I gave a big summary of what happened for one reason: to say it's really stupid. It abandons a cool theme of humans unknowingly dealing with their past mistakes, legacy lost in translation, ironically being in a war with the Covenant which considers their ancestors Gods, and eventually making things right by stopping the flood without sacrificing all life, for something that just feels very contrived and which only justifies the Didact as a villain. The Didact is a very weak villain, his entire philosophy being that humans are stupid (to be fair, they could have spoken up about the flood anytime so the forerunners knew what they were doing) and must be punished, while the Librarian was stupid enough to think he would be the best candidate to lead humanity into their future after becoming technologically advanced again. The whole mantle of responsibility story is generic sci-fi tropes replacing a simple, but effective, mystery with interesting implications.

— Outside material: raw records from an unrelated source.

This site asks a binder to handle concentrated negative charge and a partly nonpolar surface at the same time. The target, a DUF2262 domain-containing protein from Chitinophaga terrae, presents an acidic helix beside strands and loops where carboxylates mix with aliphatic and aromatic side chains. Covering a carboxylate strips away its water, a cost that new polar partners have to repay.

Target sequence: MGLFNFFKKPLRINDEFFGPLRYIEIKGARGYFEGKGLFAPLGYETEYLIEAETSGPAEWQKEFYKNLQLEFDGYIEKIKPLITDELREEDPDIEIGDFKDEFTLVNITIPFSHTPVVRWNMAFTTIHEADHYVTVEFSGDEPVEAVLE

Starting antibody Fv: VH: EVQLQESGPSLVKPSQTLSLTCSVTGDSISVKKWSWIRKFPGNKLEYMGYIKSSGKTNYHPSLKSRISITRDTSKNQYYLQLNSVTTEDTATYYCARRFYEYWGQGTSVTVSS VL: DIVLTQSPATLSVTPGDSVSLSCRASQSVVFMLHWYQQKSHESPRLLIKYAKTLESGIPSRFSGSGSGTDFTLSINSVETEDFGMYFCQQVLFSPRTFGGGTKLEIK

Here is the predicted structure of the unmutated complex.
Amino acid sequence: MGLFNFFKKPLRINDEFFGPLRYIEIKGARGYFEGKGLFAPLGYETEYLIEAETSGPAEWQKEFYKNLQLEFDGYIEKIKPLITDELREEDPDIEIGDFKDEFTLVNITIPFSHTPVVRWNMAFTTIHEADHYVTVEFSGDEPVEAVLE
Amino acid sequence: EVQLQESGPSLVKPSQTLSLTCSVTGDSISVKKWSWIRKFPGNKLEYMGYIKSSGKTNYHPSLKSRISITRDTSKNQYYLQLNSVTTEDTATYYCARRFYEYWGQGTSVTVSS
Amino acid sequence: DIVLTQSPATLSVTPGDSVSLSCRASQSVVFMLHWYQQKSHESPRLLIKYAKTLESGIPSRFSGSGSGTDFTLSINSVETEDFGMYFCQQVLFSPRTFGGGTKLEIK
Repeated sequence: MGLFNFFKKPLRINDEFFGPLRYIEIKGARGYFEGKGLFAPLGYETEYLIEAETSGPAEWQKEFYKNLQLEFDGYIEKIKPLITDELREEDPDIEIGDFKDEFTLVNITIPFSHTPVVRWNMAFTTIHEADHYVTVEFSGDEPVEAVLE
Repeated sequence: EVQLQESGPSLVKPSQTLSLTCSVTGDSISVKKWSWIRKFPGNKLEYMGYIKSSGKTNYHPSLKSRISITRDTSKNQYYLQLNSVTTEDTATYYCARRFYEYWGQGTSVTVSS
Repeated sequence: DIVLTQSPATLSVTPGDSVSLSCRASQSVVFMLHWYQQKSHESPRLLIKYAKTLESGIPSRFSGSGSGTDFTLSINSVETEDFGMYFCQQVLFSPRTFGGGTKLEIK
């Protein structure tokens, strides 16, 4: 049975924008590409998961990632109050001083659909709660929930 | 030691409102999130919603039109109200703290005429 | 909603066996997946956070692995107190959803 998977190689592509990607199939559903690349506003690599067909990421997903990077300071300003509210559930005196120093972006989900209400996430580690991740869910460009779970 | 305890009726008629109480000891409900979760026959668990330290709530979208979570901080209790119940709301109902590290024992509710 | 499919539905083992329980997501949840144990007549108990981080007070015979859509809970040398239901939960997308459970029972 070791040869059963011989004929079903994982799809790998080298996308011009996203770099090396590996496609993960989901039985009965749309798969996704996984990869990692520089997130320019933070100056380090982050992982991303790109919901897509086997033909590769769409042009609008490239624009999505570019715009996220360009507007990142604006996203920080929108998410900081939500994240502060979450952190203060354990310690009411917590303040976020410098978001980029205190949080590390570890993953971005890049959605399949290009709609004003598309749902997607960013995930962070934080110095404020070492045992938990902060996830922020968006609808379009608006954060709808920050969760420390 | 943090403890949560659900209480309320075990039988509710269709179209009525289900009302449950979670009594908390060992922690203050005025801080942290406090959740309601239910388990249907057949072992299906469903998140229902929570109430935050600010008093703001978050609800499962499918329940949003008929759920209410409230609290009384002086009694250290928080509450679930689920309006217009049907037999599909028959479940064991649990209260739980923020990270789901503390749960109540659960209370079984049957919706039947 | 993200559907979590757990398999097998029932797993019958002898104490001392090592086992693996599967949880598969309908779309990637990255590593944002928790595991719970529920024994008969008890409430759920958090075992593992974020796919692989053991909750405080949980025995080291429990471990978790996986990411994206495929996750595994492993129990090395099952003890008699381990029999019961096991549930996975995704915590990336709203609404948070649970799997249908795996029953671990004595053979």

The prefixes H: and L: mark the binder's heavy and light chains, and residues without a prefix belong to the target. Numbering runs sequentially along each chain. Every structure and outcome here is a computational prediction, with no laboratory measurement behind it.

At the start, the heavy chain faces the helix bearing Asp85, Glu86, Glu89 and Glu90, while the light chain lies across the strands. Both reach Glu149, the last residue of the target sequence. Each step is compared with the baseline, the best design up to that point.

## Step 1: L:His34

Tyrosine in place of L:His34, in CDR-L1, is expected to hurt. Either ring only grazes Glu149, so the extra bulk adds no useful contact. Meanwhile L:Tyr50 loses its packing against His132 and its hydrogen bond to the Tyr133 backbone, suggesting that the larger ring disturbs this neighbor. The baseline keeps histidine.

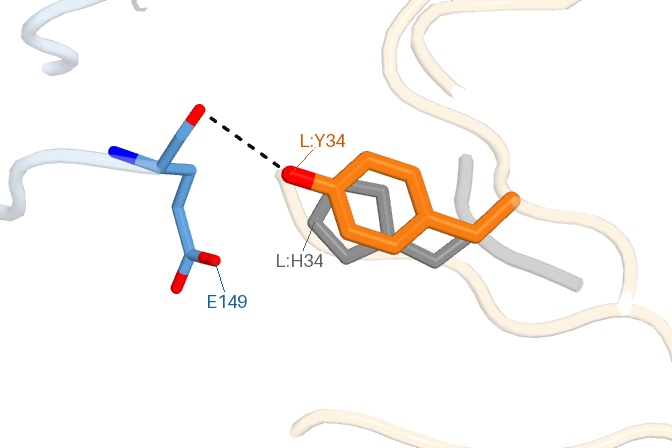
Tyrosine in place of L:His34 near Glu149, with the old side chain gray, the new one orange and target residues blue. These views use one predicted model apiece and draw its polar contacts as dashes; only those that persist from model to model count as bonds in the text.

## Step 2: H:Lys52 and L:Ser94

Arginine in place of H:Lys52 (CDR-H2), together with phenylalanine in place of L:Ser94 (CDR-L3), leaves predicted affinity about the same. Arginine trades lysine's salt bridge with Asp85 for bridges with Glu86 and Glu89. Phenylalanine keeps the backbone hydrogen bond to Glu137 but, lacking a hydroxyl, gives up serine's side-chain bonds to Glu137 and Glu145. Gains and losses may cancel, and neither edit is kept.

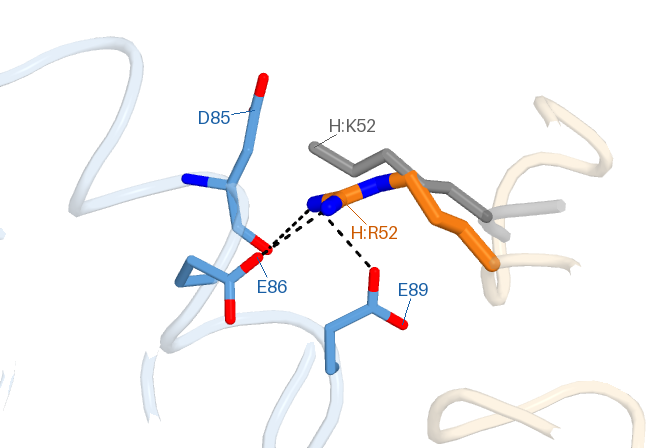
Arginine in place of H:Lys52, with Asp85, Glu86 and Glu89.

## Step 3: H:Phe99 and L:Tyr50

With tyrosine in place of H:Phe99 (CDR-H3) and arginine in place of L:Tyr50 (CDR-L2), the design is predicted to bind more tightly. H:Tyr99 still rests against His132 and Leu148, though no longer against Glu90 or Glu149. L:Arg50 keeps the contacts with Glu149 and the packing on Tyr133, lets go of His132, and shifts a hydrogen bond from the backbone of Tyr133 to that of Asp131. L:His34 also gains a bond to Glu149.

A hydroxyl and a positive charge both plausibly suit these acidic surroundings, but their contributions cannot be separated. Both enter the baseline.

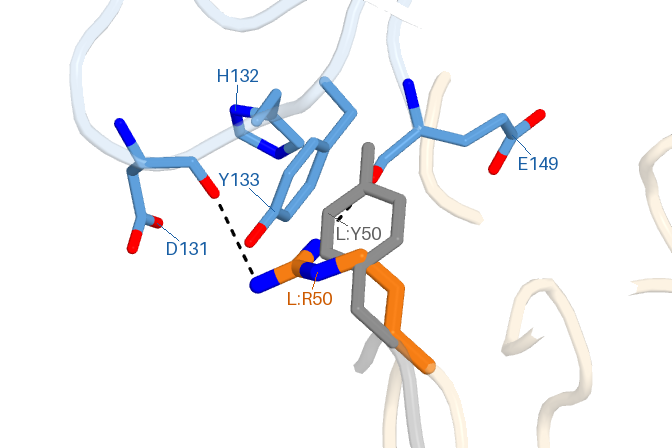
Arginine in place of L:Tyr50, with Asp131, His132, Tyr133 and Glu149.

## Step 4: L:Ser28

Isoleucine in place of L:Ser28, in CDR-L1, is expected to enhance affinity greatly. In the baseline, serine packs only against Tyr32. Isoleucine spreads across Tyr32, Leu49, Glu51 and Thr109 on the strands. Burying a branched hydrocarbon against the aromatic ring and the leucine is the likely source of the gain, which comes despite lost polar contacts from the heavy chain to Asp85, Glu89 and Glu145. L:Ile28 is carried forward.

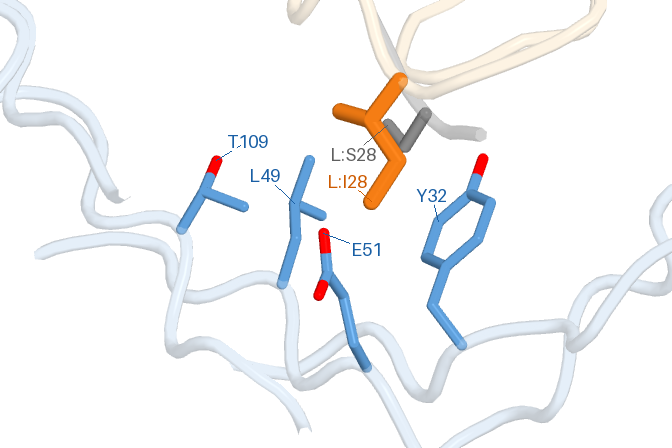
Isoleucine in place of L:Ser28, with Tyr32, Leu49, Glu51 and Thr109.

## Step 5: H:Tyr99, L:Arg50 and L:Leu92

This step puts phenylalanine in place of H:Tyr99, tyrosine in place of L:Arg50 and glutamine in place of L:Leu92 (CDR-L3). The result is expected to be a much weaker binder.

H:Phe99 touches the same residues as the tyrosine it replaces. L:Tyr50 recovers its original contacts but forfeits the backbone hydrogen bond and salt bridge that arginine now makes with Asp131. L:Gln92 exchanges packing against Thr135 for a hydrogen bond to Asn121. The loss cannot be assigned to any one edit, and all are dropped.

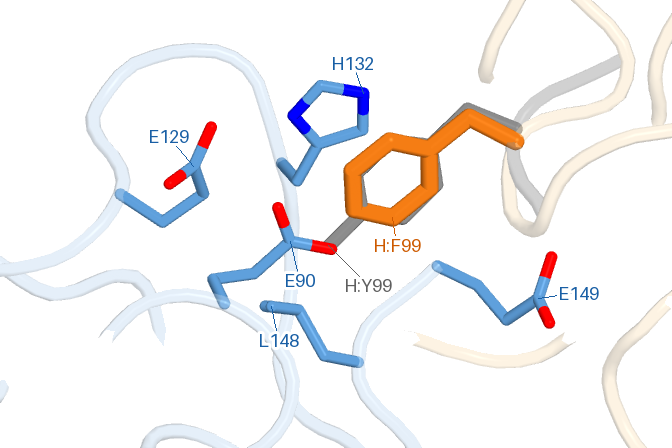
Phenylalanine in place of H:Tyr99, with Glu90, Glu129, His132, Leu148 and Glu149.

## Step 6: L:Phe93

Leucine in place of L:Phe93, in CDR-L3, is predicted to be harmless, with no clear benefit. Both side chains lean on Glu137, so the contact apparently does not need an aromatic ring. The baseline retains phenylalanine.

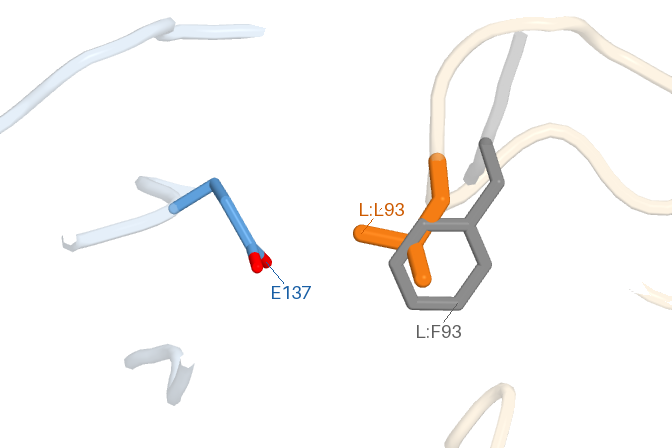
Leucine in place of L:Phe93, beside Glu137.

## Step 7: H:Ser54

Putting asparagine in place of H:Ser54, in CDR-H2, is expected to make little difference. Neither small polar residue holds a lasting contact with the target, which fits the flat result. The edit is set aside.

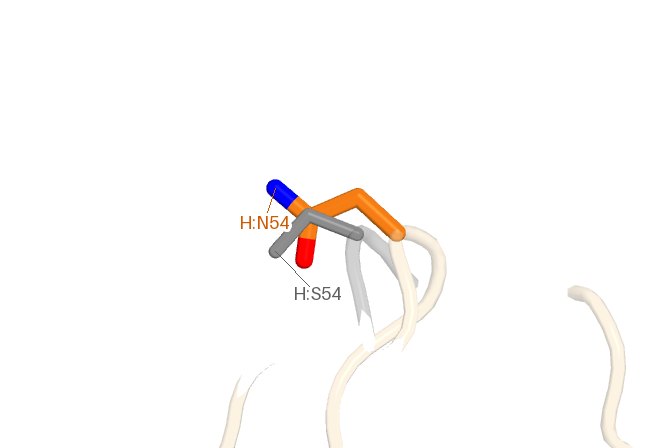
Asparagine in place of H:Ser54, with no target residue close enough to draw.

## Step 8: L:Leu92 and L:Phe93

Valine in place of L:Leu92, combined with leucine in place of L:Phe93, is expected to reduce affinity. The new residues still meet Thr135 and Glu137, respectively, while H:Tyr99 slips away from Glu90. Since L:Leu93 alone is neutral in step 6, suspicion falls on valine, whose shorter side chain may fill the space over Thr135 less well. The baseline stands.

ALL THAT SAID, I enjoy this game. The gameplay is a nice middle ground between Reach and the rest of the series and, if I ignore all the Forerunner stuff, the story is still decent as a sequel despite the flaws. Sadly, I know it was all for the worst in the sequels, but this game itself is fine and I don't understand why it's considered a CoD clone at all. I guess the multiplayer is a thing, but with MCC matchmaking sucking I can't really pay much attention to it, and ultimately all the bad ideas here are mostly holdovers from Reach. For me personally though, I think Halo is most memorable for its singleplayer.